Saved entries:
-*-*-

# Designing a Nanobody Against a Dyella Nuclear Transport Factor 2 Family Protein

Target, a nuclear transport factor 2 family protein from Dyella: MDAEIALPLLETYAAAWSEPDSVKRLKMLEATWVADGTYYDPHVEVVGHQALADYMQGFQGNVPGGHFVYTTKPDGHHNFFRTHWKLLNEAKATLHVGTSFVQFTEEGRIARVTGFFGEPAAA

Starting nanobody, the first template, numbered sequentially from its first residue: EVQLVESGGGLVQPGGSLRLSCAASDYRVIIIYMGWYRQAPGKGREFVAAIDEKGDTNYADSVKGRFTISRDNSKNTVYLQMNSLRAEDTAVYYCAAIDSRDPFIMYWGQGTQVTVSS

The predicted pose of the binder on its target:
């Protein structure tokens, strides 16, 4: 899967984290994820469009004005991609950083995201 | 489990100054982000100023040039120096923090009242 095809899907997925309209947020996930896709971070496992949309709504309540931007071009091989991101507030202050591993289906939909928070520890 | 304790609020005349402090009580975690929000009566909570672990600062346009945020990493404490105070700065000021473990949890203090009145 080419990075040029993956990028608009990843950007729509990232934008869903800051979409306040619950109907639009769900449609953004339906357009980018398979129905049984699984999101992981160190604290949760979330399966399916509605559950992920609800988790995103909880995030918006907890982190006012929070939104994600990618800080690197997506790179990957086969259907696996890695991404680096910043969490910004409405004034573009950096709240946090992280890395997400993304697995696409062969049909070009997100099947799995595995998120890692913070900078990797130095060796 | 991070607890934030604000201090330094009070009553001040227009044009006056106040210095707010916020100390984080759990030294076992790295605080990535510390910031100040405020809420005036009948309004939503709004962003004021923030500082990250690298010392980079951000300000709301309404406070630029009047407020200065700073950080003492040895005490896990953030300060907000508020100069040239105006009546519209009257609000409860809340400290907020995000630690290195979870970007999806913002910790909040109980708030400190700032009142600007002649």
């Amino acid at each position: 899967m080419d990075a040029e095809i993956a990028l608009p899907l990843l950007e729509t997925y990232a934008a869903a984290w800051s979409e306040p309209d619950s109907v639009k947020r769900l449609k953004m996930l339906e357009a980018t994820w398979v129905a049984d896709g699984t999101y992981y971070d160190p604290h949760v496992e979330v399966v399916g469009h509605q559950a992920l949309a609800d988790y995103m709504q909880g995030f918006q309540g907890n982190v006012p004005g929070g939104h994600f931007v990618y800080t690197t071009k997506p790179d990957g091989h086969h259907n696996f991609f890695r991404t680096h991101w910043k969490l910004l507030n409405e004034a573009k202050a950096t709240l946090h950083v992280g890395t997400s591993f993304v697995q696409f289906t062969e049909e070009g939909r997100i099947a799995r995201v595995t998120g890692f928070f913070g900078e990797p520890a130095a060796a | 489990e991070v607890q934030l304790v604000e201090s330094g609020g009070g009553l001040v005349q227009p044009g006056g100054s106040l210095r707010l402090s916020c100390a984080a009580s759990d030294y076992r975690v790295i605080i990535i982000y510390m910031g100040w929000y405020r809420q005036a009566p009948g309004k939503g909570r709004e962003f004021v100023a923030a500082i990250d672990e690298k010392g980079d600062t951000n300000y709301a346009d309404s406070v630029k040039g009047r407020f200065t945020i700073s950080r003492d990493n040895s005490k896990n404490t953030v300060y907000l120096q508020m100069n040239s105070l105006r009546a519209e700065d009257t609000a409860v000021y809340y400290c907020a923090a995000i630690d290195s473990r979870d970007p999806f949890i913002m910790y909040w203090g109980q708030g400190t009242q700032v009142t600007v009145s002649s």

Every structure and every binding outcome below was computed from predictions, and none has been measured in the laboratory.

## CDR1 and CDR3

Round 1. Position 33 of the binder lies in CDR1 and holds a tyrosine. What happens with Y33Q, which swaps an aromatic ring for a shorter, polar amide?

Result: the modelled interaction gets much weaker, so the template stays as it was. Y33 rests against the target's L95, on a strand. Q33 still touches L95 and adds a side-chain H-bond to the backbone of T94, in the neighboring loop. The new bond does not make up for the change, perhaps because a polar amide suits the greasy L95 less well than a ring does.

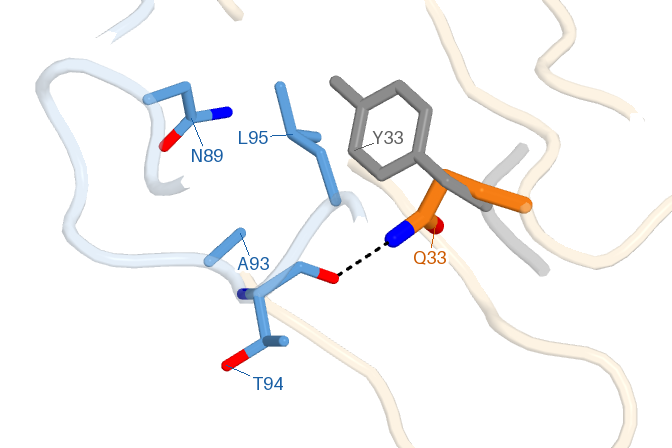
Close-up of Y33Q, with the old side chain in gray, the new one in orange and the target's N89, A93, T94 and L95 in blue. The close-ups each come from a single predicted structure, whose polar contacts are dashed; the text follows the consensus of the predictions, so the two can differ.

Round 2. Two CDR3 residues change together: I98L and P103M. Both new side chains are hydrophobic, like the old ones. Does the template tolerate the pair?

-*-*-

Send back the lines of the records word for word, from the very first through the line containing "The predicted pose".

» Task answer
# Designing a Nanobody Against a Dyella Nuclear Transport Factor 2 Family Protein

Target, a nuclear transport factor 2 family protein from Dyella: MDAEIALPLLETYAAAWSEPDSVKRLKMLEATWVADGTYYDPHVEVVGHQALADYMQGFQGNVPGGHFVYTTKPDGHHNFFRTHWKLLNEAKATLHVGTSFVQFTEEGRIARVTGFFGEPAAA

Starting nanobody, the first template, numbered sequentially from its first residue: EVQLVESGGGLVQPGGSLRLSCAASDYRVIIIYMGWYRQAPGKGREFVAAIDEKGDTNYADSVKGRFTISRDNSKNTVYLQMNSLRAEDTAVYYCAAIDSRDPFIMYWGQGTQVTVSS

The predicted pose of the binder on its target:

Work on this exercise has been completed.